There was nothing fortuitous about this introduction. The Virtuoso II, which displays hours and minutes on both sides of the movement, features a patented seconds carriage with the unique feature of a double-coaxial mechanism. Seconds are shown on each side of the movement by hands which share the same axis. However, the direction of rotation is reversed. Enough to get the designers of the Amadeo Fleurier BraveHeart movement thinking… with the additional difficulty that this dual display must fit around a tourbillon carriage. A world first. “This is generally how we work,” Christophe Persoz confirmed. “We start out with a drawing or an idea, regardless of its feasibility. Solutions come later.
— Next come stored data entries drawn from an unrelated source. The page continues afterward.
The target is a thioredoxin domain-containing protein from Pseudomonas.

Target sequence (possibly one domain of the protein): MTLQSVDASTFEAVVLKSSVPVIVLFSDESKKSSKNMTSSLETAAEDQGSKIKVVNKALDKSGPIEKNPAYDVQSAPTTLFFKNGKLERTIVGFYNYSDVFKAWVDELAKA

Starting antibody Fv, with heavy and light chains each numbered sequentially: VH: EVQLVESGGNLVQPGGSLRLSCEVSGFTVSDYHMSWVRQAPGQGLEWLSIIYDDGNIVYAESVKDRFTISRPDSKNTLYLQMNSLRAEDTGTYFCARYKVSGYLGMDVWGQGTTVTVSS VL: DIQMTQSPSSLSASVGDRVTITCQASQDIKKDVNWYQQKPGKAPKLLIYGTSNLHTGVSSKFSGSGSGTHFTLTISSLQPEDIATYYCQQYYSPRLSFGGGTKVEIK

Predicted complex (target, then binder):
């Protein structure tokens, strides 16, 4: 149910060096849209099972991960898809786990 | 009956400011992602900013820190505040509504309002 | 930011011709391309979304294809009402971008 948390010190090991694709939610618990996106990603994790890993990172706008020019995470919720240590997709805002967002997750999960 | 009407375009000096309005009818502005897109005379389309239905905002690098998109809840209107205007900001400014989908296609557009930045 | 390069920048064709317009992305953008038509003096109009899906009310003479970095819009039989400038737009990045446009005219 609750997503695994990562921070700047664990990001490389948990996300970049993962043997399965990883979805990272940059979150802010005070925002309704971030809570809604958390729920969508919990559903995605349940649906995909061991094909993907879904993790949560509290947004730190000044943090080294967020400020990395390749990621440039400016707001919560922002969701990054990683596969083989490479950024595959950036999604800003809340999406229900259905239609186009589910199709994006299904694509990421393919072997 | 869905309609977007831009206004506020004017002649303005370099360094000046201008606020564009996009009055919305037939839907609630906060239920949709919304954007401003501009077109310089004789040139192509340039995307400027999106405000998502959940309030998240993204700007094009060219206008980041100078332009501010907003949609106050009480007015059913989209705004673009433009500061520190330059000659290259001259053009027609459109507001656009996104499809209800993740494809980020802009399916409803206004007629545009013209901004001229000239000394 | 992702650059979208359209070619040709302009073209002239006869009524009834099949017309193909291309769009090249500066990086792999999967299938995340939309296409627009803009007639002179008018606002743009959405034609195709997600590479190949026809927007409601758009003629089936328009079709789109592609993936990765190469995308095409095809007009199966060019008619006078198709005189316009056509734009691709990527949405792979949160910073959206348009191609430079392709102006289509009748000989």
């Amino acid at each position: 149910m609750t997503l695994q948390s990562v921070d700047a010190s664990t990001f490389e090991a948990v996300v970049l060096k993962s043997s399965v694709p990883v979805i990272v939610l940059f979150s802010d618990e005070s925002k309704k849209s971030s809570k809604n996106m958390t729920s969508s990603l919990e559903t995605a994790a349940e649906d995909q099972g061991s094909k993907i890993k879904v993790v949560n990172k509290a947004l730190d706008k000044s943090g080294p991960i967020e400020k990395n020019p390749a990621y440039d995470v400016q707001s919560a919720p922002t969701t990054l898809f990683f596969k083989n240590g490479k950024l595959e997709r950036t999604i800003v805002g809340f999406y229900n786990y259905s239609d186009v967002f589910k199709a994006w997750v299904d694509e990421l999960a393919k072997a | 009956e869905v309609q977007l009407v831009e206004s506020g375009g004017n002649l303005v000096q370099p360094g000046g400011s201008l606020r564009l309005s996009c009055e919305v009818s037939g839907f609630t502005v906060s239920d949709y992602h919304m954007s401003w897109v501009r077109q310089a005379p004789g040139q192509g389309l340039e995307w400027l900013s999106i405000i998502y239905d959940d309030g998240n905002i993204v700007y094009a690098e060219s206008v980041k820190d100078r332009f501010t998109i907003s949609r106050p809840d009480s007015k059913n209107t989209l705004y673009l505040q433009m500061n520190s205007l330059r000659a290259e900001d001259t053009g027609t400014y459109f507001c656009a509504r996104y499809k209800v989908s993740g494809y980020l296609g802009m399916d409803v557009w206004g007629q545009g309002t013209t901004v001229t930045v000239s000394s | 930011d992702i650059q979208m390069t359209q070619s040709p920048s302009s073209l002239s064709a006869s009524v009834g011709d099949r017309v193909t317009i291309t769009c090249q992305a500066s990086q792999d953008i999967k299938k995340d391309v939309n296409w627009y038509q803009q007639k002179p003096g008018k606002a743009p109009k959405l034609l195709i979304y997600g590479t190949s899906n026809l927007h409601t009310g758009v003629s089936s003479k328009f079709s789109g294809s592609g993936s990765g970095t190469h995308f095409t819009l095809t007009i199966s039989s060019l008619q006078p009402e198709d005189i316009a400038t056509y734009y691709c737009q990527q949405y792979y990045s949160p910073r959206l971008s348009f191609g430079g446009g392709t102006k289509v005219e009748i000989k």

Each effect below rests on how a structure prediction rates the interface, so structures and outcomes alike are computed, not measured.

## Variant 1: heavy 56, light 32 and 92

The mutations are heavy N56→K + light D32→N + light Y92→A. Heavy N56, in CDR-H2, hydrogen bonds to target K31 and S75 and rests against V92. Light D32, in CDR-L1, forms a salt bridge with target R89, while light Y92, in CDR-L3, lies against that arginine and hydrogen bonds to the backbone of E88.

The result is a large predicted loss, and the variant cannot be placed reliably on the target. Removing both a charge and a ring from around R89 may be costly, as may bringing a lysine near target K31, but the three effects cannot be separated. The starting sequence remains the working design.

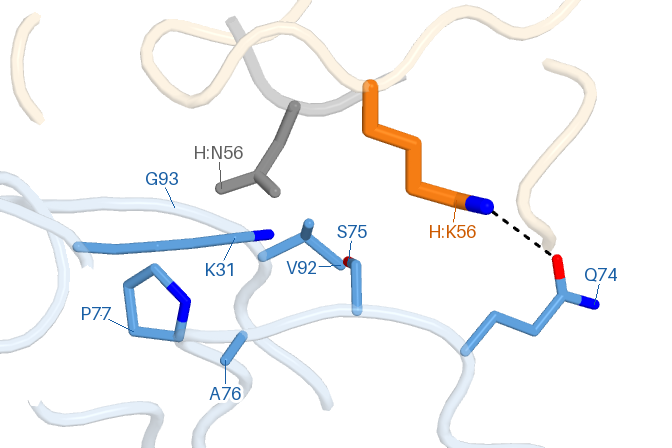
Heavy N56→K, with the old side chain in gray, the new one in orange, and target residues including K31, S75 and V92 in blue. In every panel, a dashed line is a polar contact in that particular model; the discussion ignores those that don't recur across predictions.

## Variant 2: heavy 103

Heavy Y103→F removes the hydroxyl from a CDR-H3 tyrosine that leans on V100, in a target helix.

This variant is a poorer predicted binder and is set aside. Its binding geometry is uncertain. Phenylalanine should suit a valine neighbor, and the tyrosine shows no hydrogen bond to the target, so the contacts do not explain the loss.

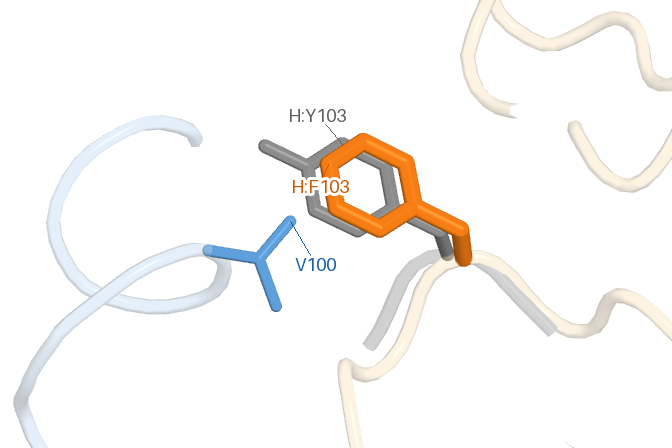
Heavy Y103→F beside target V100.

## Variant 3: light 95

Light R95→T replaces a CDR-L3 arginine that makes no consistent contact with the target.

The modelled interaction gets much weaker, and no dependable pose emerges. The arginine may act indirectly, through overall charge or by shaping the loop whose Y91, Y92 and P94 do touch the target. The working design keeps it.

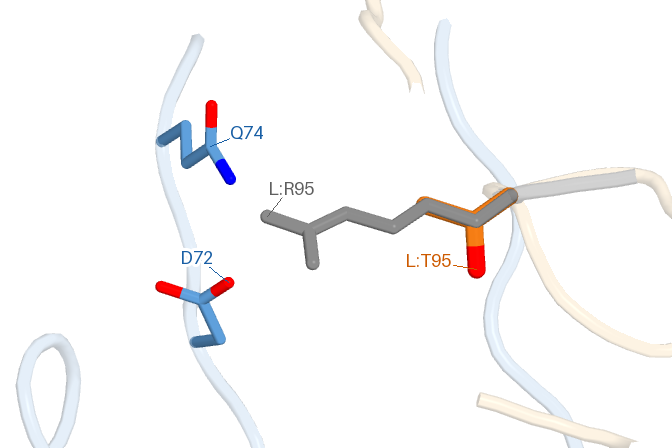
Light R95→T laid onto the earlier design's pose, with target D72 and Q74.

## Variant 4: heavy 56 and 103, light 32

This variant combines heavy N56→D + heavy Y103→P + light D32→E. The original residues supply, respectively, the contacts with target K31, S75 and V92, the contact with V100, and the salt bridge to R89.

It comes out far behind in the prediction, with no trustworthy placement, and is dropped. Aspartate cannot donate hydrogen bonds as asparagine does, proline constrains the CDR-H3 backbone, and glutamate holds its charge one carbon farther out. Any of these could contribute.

The advantage of this method is that it encourages creativity.”

Highly rated

Bovet’s  best Breitling replica watchmakers clearly had creativity to spare in finalising this new calibre, codenamed 17BM02AI22J, comprising 722 parts and intended to stretch the limits imposed by the tourbillon while improving timekeeping precision. Without going into detail, certain aspects of this innovative mechanism command attention. First the choice of a flying tourbillon, for transparency. But not any flying tourbillon: the carriage is “held” at the centre of its axis, so that the escapement can be positioned below this fixation point, and the balance and spring assembly above it. A further improvement to the timekeeping precision of this innovative construction comes from the balance wheel itself – Bovet has developed a three-spoked felly balance in aluminium for Optimum inertia – and from the in-house manufactured cylindrical balance spring: Bovet is one of just five manufactures producing its own balance springs.
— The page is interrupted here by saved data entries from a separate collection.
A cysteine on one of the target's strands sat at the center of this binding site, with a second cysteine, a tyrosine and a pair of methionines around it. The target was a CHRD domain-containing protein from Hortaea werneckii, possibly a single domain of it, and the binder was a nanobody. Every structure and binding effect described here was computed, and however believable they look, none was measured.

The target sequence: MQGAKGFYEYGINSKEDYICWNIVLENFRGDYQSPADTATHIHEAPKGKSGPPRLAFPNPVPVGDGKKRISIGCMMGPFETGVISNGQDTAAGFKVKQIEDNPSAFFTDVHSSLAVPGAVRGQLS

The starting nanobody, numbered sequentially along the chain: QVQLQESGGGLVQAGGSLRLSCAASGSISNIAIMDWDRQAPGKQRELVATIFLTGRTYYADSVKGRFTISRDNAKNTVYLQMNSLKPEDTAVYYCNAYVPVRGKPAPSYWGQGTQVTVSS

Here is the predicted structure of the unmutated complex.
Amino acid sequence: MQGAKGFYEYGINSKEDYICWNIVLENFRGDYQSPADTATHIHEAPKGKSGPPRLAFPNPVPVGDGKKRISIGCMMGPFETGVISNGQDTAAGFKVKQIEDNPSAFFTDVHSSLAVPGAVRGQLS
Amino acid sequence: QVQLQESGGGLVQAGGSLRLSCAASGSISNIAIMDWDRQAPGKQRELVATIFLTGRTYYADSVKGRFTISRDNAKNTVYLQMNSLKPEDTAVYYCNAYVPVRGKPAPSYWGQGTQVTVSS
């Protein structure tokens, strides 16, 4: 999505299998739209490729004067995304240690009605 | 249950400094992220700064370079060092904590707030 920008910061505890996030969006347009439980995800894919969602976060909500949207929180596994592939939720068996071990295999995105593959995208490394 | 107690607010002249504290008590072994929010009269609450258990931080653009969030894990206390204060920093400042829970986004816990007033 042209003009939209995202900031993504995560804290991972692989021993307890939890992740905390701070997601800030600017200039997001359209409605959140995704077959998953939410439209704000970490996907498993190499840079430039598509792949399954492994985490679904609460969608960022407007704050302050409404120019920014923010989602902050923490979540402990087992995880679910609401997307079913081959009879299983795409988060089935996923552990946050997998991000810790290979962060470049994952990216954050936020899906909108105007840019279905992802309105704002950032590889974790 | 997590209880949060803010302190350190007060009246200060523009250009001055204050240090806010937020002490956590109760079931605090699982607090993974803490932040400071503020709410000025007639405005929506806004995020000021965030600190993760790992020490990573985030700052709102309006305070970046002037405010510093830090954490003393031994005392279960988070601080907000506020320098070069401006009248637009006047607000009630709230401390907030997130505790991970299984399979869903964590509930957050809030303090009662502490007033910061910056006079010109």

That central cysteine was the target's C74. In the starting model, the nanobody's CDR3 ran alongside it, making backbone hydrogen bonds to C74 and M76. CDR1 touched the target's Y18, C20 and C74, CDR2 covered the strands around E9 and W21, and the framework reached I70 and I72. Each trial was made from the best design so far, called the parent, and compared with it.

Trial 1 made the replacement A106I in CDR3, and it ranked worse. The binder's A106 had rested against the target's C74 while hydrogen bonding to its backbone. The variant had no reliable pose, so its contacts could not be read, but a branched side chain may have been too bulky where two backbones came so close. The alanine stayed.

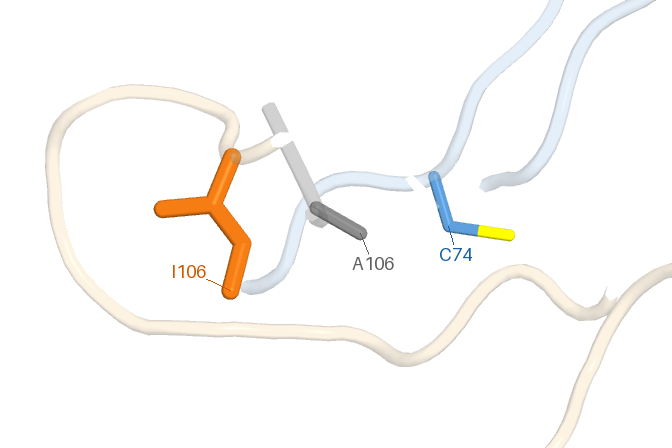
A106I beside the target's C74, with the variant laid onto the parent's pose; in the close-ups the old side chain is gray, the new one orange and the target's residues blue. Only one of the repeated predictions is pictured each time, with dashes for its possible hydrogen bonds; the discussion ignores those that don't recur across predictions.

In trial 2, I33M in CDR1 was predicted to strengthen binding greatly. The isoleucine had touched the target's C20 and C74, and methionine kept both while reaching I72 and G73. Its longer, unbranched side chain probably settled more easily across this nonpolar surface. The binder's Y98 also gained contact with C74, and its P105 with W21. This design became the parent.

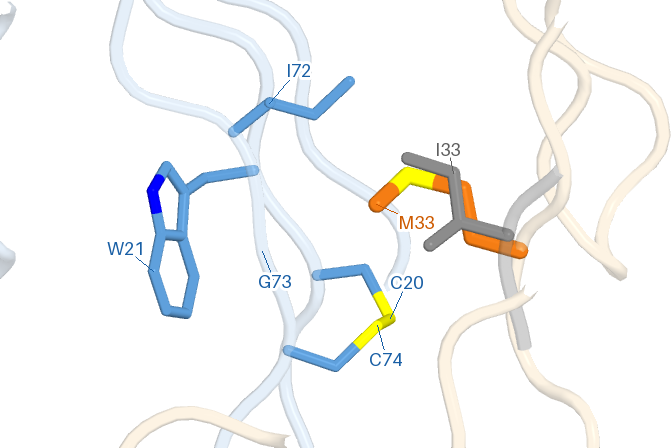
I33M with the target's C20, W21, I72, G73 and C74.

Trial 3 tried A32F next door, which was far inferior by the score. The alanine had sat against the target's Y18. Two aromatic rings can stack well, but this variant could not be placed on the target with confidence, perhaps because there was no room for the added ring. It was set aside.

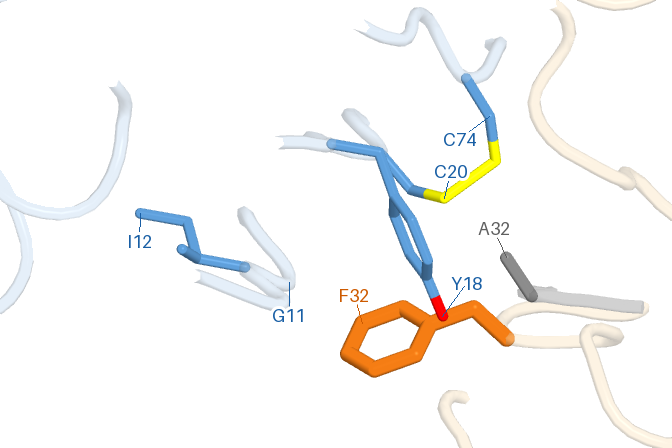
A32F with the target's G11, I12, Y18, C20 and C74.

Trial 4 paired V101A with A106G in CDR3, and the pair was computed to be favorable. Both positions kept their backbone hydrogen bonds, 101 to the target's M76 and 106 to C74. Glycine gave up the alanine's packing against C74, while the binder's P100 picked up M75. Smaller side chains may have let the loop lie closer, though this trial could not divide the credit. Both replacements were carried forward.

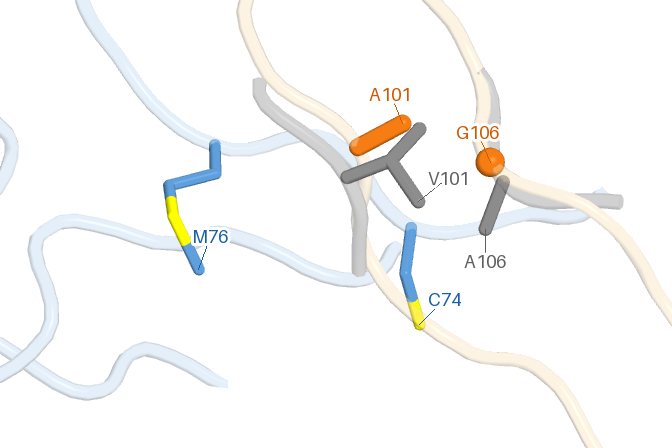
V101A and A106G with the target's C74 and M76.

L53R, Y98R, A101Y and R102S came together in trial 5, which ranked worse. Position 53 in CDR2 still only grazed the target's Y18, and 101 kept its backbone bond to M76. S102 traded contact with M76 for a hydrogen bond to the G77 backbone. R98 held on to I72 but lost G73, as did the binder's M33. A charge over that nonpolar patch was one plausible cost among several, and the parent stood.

Energy transmission has also come under the spotlight, particularly as Bovet had decided against a constant-force regulator. Its solution takes the form of three-dimensional toothing for more efficient energy consumption and a massive power reserve, bearing in mind that power transmitted to the regulating organ is more constant over time. The Amadeo Fleurier BraveHeart is equipped with two barrels that deliver 22 days of power reserve, and a spherical differential gear thanks to which the watch can be fully wound with just 55 turns of the crown, compared with 30 turns for a standard ETA 2892 calibre having just 42 hours of power reserve. Bovet has filed five patents for the innovations brought to this watch which, insists Christophe Persoz, comes well within the criteria required by any chronometric rating. Needless to say, the decoration lavished on this timepiece does justice to the technical innovations it has inspired. Bovet spent fifteen years bringing its idea to maturity and a further four years to develop the replica breitling watches for men, which is a study in the manufacture‘s expertise. It will be produced as a limited edition of 80, at a rate of no more than 30 pieces a year.